Russia wants fair rules on sovereign debt
naky
www.diecastingpartsupplier.com
2015-12-23 15:50:48
Imagine the Greek government had insisted that EU institutions accept the same haircut as the country’s private creditors. The reaction in European capitals would have been frosty. Yet this is the position now taken by Kiev with respect to Ukraine’s $3bn eurobond held by Russia.
Russia’s financing was not made for commercial gain. Just as America and Britain regularly do, it provided assistance to a country whose policies it supported. The US is now supporting the current Ukrainian government through its USAID guarantee programme.
Longstanding international practice dictates that Russia’s official credit should have been afforded preferential treatment compared with private credits, and the same treatment as other official credits. Yet when Ukraine recently restructured its debt it treated Russia’s claim as a private credit, while excluding all other official credits (including USAID-guaranteed credits) from the 20 per cent haircut and four-year maturity extension agreed with private creditors.

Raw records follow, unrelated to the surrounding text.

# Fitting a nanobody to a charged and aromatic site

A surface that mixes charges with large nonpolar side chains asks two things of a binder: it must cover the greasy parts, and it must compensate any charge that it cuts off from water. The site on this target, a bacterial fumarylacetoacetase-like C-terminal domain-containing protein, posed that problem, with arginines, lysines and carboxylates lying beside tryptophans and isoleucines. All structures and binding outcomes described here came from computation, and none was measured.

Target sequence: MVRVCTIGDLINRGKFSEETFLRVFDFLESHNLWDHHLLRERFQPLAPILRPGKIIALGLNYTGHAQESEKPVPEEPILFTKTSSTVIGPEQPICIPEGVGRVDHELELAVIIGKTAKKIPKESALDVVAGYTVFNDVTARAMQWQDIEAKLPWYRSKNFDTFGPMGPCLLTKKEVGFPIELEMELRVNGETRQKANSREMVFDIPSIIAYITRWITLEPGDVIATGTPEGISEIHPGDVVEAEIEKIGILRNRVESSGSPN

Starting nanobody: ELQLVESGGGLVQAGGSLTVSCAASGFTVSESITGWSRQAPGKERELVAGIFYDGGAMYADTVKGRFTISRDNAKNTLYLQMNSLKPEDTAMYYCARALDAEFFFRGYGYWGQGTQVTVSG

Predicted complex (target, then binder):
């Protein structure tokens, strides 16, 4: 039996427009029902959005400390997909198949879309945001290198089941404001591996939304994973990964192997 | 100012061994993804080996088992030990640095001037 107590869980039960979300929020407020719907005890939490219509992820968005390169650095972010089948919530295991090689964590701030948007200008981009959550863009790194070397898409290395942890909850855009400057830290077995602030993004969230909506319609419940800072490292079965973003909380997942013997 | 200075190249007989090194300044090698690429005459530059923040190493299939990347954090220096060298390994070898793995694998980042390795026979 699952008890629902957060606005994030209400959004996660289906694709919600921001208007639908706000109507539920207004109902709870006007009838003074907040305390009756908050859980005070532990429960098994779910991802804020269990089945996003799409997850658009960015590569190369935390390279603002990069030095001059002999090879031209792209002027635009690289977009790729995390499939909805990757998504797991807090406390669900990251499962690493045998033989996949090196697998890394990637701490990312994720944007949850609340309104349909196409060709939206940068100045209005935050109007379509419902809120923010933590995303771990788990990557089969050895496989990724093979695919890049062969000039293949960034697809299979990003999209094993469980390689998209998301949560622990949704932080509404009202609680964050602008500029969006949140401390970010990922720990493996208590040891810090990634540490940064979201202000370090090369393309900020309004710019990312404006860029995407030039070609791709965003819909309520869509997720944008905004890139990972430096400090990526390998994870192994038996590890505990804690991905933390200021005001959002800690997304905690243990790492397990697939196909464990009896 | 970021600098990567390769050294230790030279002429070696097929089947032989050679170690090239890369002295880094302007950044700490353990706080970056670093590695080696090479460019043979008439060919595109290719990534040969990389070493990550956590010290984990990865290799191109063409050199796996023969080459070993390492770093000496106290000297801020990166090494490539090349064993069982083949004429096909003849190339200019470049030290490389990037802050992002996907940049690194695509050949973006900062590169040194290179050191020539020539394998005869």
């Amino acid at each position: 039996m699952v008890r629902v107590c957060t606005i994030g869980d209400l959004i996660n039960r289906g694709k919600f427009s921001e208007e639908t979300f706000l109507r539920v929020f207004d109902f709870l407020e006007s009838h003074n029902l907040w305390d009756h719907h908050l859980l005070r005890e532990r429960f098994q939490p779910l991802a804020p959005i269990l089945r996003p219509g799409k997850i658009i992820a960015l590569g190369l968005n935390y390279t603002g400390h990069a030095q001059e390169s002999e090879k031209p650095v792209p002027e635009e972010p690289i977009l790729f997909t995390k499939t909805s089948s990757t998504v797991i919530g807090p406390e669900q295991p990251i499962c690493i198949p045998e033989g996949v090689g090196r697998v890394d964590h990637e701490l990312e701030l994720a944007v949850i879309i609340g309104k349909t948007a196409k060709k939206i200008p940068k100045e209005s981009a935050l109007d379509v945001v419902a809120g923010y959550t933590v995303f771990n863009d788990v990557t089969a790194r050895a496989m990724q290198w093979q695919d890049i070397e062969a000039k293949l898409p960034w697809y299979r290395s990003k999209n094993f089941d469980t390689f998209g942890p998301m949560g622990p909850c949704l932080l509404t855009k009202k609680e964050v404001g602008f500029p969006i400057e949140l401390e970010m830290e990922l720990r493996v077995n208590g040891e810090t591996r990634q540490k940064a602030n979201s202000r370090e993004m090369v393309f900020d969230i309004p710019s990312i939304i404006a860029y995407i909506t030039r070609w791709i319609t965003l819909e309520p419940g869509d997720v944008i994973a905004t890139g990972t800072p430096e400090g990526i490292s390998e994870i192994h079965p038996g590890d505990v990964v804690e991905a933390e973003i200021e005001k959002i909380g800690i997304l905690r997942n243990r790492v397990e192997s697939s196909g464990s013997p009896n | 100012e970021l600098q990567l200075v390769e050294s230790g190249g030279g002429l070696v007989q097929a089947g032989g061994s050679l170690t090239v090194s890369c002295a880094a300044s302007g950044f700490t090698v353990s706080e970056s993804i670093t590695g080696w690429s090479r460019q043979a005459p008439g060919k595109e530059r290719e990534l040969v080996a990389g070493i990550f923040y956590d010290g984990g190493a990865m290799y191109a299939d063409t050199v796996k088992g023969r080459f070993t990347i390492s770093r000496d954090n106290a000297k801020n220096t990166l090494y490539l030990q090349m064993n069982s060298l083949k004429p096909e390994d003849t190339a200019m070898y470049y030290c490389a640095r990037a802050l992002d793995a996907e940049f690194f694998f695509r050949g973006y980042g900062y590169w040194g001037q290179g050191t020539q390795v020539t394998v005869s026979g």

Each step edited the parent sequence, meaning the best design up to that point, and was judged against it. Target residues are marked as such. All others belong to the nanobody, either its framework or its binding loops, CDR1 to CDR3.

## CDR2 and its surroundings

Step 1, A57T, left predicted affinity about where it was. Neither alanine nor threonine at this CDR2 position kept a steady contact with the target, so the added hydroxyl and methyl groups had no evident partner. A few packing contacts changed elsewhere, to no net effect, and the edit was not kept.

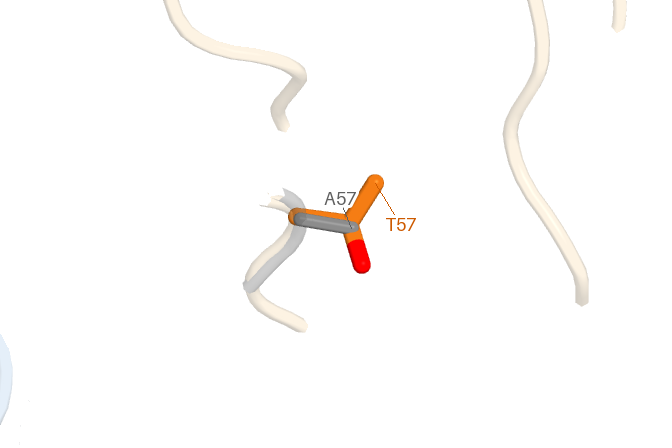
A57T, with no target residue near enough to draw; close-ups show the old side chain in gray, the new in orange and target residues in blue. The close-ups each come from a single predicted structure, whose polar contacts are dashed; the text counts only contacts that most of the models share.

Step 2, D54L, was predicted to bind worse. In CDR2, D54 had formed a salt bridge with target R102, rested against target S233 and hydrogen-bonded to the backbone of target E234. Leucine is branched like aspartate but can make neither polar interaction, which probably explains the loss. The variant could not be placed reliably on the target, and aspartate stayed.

Russia has experience of accepted international practice. Following the August 1998 financial crisis, our private creditors wrote off more than one-third of their claims, while official creditors refused to accept any haircut. More recently, European authorities insisted that Greece’s private creditors accept an even larger haircut, but rejected Greece’s requests that its official creditors write-off a portion of their claims.
Official bilateral lending is an indispensable supplement to the IMF’s own funding efforts. If the IMF were to lend into arrears on Russia’s eurobond, official bilateral creditors are likely to be reluctant to lend to sovereign borrowers that cannot access private markets, for fear that their public policy-motivated financing may be restructured with the claims of the debtor’s private, profit-seeking lenders. This is why the IMF has long refused to lend into official arrears.
It must be a core principle of IMF lending that a borrower may receive funding only if it negotiates in good faith with official creditors. Ukraine has not. In addition to refusing to treat Russia’s claim as an official credit, Ukraine has contractually committed in its new private-sector bonds not to repay Russia’s claim in accordance with its terms, and not to offer Russia an alternative having a value even equal to the package offered to private sector creditors.
In contrast, Russia has exercised considerable restraint in not accelerating its eurobond — which could have seriously complicated Ukraine’s restructuring — even though Ukraine long ago breached its undertaking not to allow its debt to exceed 60 per cent of its GDP. Russia has also proposed to defer our eurobond, so that it would be repaid in three annual instalments of $1bn in 2016, 2017 and 2018, with interest and a suitable western guarantee. The IMF has publicly called our proposal a “positive step”.
The international framework that has guided debtors, creditors and others in dealing with sovereign financial distress over the past 50 years has been successful in large part due to the work of the IMF. Its well-founded principles should be changed only after due consideration, and not in response to the politics of the moment.